From the listing below, copy only the lines from the line that contains "The starting design" to the line that contains "structure tokens, strides", counting those two lines as part of the copy.
+--
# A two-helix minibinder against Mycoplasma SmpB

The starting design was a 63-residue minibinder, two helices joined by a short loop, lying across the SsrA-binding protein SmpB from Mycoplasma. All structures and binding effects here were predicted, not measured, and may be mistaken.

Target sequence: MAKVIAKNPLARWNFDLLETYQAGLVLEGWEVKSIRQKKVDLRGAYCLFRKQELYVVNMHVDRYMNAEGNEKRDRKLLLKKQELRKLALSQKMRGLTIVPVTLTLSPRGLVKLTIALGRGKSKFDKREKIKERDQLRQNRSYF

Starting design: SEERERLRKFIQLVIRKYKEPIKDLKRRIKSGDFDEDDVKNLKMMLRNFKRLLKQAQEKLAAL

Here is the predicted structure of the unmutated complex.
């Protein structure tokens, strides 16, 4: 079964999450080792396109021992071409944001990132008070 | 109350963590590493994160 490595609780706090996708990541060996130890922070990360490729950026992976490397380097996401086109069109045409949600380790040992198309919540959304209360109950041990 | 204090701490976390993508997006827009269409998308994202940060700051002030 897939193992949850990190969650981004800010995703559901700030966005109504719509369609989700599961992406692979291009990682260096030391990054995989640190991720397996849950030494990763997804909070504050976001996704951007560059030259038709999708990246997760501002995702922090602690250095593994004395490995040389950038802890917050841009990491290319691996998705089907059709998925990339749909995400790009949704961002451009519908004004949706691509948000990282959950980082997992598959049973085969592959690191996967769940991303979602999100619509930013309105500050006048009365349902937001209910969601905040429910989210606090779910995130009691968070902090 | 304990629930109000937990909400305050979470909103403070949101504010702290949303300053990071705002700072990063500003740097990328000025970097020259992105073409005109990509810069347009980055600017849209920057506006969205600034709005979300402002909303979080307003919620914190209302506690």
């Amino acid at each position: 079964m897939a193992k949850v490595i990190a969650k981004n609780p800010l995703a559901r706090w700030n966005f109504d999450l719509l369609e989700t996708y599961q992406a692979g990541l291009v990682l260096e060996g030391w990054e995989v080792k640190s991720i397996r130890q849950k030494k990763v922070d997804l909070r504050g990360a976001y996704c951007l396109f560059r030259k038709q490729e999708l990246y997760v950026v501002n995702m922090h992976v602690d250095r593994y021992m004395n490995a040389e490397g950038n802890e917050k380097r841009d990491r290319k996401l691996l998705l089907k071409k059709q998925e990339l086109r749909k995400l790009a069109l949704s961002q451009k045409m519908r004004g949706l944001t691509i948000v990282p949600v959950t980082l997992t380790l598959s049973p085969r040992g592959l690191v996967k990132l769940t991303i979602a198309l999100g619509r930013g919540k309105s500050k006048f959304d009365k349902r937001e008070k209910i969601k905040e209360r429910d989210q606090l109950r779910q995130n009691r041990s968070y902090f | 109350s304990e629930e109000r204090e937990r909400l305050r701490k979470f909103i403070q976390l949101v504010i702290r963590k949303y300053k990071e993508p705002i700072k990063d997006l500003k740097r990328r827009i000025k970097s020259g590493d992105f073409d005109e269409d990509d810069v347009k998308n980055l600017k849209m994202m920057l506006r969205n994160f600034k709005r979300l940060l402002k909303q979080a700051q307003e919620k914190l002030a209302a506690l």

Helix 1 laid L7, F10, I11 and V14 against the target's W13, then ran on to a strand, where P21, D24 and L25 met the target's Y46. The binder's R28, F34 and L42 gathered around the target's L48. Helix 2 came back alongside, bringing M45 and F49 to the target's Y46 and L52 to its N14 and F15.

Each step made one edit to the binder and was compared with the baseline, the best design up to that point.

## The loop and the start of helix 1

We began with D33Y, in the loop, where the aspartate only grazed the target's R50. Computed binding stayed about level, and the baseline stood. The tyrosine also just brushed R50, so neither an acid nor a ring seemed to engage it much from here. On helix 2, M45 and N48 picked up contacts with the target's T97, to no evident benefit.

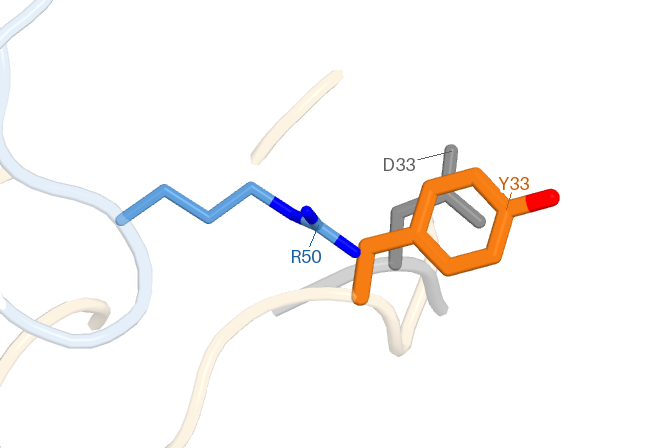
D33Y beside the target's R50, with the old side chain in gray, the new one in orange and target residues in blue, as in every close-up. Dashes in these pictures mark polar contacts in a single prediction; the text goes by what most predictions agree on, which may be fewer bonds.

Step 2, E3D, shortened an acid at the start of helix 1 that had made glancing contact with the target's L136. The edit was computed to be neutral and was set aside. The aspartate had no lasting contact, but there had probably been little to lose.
+--
» **Written solution**:
The starting design was a 63-residue minibinder, two helices joined by a short loop, lying across the SsrA-binding protein SmpB from Mycoplasma. All structures and binding effects here were predicted, not measured, and may be mistaken.

Target sequence: MAKVIAKNPLARWNFDLLETYQAGLVLEGWEVKSIRQKKVDLRGAYCLFRKQELYVVNMHVDRYMNAEGNEKRDRKLLLKKQELRKLALSQKMRGLTIVPVTLTLSPRGLVKLTIALGRGKSKFDKREKIKERDQLRQNRSYF

Starting design: SEERERLRKFIQLVIRKYKEPIKDLKRRIKSGDFDEDDVKNLKMMLRNFKRLLKQAQEKLAAL

Here is the predicted structure of the unmutated complex.
């Protein structure tokens, strides 16, 4: 079964999450080792396109021992071409944001990132008070 | 109350963590590493994160 490595609780706090996708990541060996130890922070990360490729950026992976490397380097996401086109069109045409949600380790040992198309919540959304209360109950041990 | 204090701490976390993508997006827009269409998308994202940060700051002030 897939193992949850990190969650981004800010995703559901700030966005109504719509369609989700599961992406692979291009990682260096030391990054995989640190991720397996849950030494990763997804909070504050976001996704951007560059030259038709999708990246997760501002995702922090602690250095593994004395490995040389950038802890917050841009990491290319691996998705089907059709998925990339749909995400790009949704961002451009519908004004949706691509948000990282959950980082997992598959049973085969592959690191996967769940991303979602999100619509930013309105500050006048009365349902937001209910969601905040429910989210606090779910995130009691968070902090 | 304990629930109000937990909400305050979470909103403070949101504010702290949303300053990071705002700072990063500003740097990328000025970097020259992105073409005109990509810069347009980055600017849209920057506006969205600034709005979300402002909303979080307003919620914190209302506690």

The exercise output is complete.